In 1998, George Mathewson hired Fred as chief executive as he saw potential in
him as well as having an already good reputation within RBS.
The first thing I took away from this documentary was that
you can be overambitious. They wanted RBS to be an international force and in
doing so took over NatWest Bank, one of the largest and most successful banks
in Britain at the time. It was twice the size of RBS but had a relatively low
share price, which offered a great opportunity for RBS to invest. RBS took over
NatWest, with Mathewson stepping down, Goodwin became the spearhead of the
largest hostile takeover ever. With access to huge amounts of savings, they
invested in many different businesses and assets as well as expanding to the
USA as the RBS Citizens bank. As this takeover had a strong following from
investors the share price rocketed, allowing RBS to buy more smaller banks and
grow them. By the time three years had past from the NatWest takeover, RBS was
the third largest bank, and continuing to grow. However, this rapid growth
meant the culture of the business was lost which for George was a key aspect in
running the business. However, Fred felt being more effective was important.

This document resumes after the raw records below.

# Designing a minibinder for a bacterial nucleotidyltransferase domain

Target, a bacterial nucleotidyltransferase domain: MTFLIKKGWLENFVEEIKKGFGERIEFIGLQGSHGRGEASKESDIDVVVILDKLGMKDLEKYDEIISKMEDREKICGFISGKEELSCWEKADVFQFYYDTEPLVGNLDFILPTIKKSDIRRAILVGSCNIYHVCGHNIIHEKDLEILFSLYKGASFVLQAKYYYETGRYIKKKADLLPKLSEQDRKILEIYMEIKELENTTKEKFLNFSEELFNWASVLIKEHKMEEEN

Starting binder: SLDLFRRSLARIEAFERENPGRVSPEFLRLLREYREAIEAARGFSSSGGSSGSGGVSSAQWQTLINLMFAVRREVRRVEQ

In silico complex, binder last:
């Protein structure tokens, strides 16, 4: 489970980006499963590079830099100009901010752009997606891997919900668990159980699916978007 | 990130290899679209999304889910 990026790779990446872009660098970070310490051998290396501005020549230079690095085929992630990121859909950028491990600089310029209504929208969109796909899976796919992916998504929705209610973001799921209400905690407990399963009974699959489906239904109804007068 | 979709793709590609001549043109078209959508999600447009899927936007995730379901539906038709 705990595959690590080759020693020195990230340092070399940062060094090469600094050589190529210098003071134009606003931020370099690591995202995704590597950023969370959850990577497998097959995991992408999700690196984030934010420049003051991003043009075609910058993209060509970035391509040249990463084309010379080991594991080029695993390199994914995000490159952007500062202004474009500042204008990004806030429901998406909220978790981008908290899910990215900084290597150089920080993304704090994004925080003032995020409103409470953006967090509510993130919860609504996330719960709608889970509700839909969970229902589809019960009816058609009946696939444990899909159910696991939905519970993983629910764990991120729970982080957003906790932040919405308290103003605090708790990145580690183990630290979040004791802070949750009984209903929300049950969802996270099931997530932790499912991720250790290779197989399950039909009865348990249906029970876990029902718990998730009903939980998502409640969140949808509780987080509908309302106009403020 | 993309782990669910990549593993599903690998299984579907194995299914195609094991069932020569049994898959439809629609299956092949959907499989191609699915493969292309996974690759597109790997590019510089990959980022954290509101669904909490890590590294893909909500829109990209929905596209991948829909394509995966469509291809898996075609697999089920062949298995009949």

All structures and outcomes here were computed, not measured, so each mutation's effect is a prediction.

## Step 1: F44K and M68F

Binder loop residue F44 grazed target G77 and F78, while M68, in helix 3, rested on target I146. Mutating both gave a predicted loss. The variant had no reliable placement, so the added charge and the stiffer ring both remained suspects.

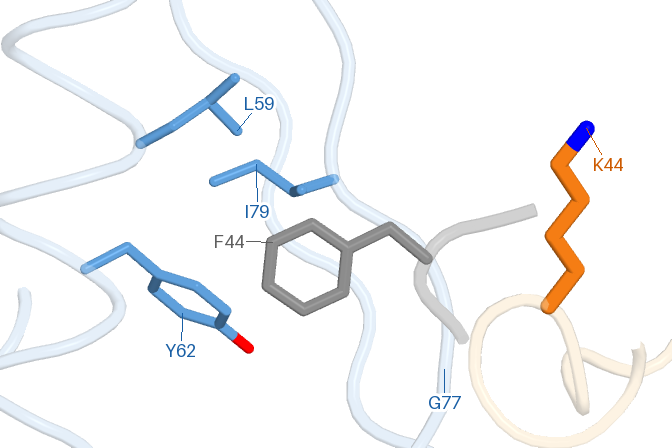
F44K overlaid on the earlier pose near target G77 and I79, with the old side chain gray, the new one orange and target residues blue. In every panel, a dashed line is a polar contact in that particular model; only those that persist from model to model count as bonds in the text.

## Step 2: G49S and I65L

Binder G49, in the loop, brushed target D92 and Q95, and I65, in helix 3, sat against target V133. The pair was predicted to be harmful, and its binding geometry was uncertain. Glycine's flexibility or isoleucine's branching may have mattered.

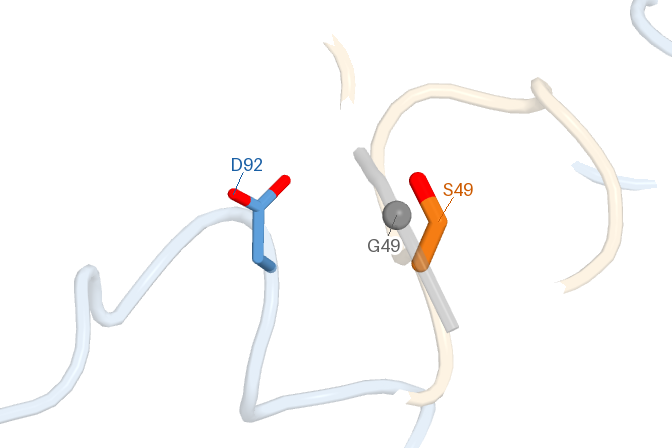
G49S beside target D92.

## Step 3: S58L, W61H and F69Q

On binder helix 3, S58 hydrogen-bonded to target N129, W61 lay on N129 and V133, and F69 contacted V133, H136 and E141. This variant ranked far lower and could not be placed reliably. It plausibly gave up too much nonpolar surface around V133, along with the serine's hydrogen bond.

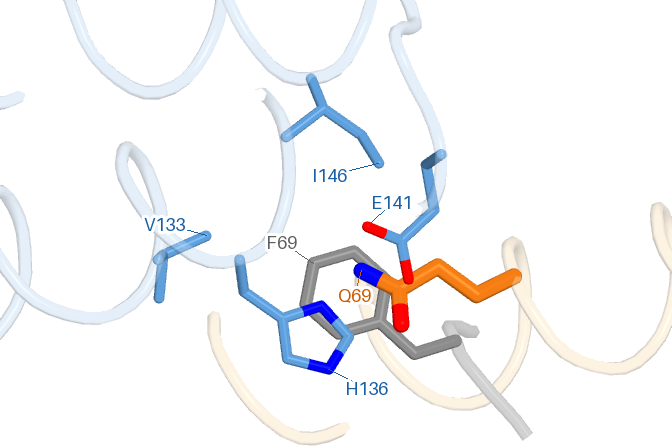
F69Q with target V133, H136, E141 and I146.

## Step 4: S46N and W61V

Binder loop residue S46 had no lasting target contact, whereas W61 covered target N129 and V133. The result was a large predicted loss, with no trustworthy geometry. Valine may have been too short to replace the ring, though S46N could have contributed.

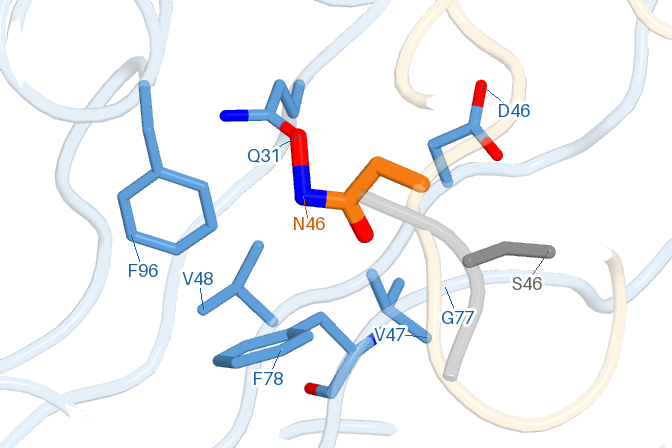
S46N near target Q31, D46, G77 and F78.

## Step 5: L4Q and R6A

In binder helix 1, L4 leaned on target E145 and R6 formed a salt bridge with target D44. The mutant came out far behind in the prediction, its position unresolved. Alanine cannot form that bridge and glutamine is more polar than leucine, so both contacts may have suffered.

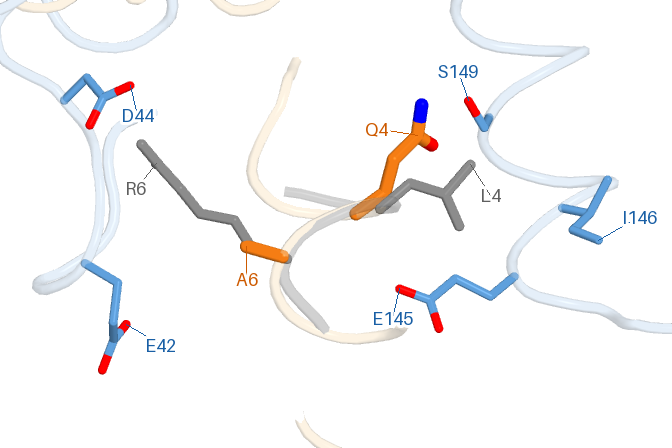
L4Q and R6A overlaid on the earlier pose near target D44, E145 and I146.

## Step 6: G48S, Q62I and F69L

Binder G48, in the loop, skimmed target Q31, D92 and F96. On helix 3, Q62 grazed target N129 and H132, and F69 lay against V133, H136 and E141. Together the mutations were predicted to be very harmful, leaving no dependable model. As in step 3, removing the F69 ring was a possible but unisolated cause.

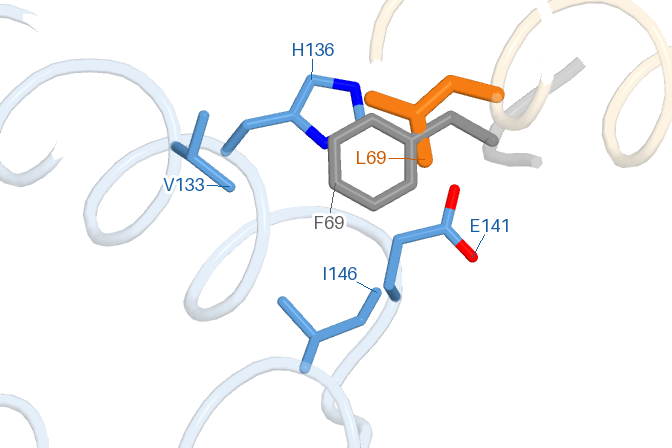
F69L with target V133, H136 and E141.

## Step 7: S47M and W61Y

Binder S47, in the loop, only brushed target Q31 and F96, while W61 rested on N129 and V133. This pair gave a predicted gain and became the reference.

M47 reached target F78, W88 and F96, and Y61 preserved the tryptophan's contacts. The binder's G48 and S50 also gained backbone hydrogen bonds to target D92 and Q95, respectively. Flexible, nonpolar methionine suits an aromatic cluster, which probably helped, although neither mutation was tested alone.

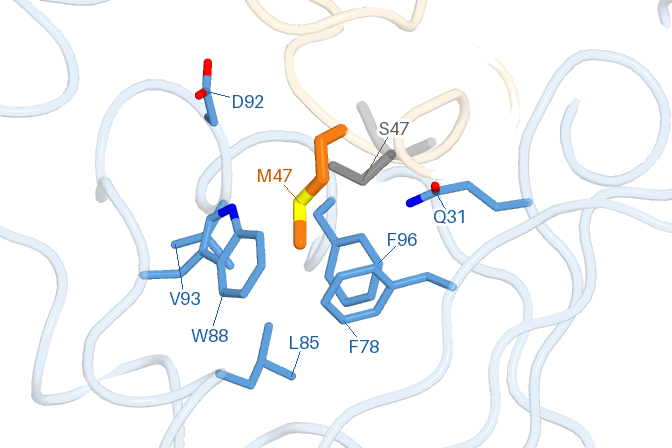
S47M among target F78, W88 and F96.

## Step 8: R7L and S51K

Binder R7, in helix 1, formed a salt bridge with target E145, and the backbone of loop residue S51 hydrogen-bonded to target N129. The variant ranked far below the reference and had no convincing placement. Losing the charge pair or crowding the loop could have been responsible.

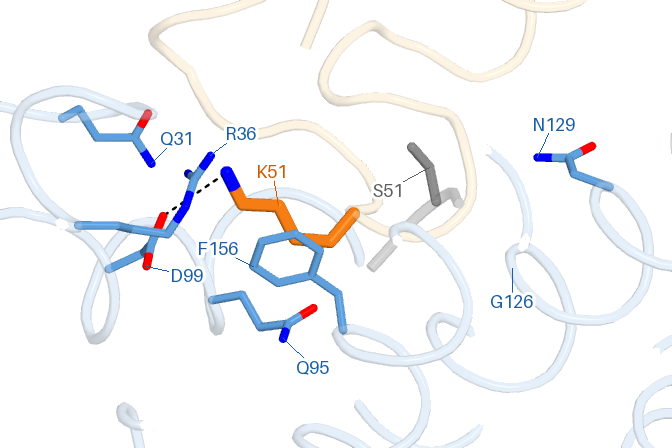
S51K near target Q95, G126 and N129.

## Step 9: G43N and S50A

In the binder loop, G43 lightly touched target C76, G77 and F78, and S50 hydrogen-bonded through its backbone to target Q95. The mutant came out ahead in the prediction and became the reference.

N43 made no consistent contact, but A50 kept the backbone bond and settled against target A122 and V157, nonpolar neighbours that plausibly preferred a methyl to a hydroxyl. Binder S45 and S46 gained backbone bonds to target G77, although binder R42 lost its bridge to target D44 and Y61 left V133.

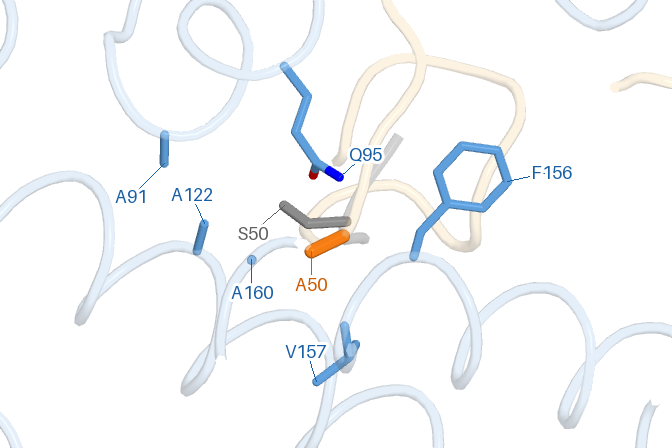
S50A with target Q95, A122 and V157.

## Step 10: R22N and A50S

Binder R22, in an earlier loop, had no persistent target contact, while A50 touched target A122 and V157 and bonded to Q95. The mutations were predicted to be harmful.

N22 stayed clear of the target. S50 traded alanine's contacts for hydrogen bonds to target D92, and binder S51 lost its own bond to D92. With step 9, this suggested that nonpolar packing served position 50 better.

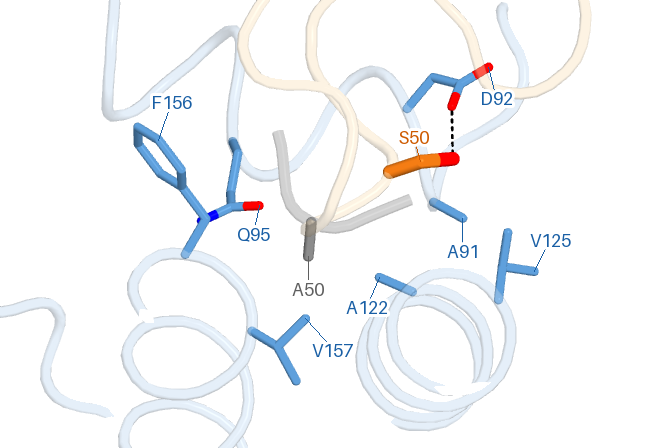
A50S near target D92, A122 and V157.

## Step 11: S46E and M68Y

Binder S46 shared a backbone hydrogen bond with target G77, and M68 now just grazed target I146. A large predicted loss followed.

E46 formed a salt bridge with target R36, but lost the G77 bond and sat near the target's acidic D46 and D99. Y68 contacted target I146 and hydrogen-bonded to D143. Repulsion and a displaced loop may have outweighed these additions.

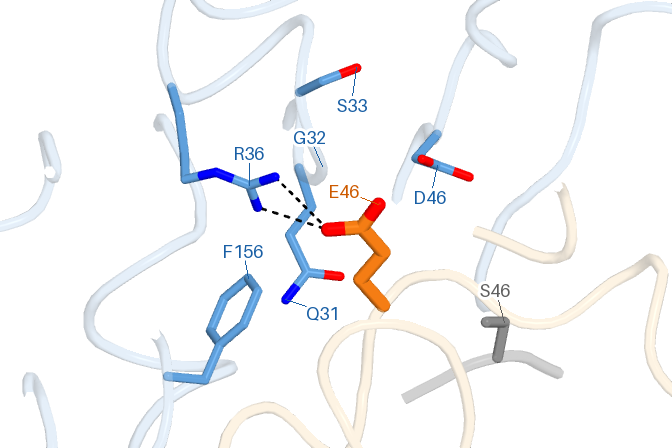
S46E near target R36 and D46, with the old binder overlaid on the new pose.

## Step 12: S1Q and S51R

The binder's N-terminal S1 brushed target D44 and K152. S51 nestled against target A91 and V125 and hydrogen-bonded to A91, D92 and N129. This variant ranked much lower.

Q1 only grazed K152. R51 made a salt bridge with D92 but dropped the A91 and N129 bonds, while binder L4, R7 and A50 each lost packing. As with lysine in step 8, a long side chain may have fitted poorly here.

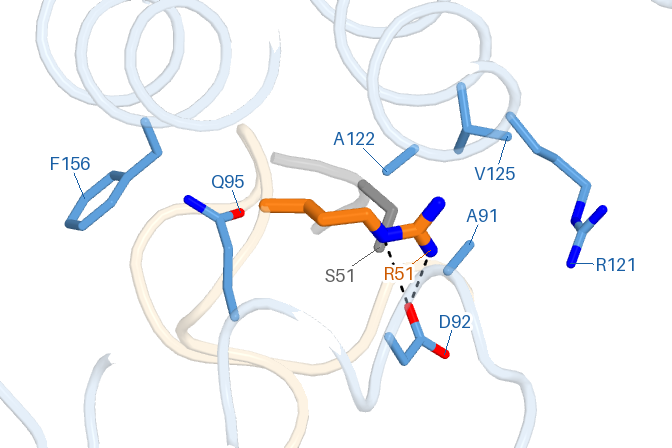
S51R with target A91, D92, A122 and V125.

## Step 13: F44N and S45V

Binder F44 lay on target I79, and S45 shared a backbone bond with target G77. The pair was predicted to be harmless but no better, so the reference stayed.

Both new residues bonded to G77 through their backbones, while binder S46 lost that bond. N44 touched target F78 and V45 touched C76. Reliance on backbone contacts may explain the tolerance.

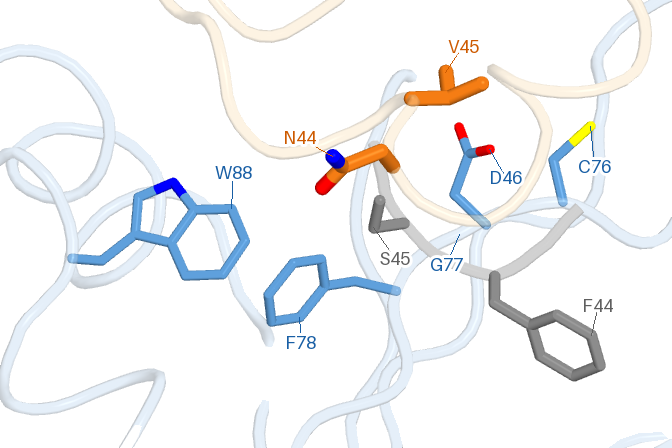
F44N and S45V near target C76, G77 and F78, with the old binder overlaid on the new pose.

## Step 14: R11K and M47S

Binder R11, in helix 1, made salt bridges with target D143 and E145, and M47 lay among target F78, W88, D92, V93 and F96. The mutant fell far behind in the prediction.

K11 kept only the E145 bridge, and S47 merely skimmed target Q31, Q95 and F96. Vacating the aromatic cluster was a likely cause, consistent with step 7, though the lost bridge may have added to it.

This caused a bit of conflict between the, and staff felt too scared to speak
their mind about the situation to Fred. However, being efficient meant the
share price continued to grow, so shareholders were still happy with the growth
that was happening. They also bought a Chinese bank as well as opening a new
headquarters in Scotland. All of this spending is what eventually lead to the
downfall of RBS, meaning it had to be bailed out. It made me realise that you
should expand and grow one step at a time, as being too spend happy and
ambitious meant RBS effectively ran out of money. When you gain success in a
business it makes you want to keep progressing and expanding as a business.
What I learnt from watching this documentary is that sometimes it pays to step
back and look at the business from a different angle. From doing this they may
have realised that they were overspending, and once the economy dropped, they
must have realised that due to the fall in share price, they should have brought
so much and invested in so many businesses before.
My opinion is that RBS were in effect kidding themselves, as
they must have realised at some point that the economy would drop and all of
their money was held up in investments and assets. In 2008, when the business
began to fail, they could support themselves on cash reserves as these had been
spent on the takeovers of various banks. What I can take away from this is that
when running a business, you should always have reserves of cash as you can’t
always predict a downturn in the economy.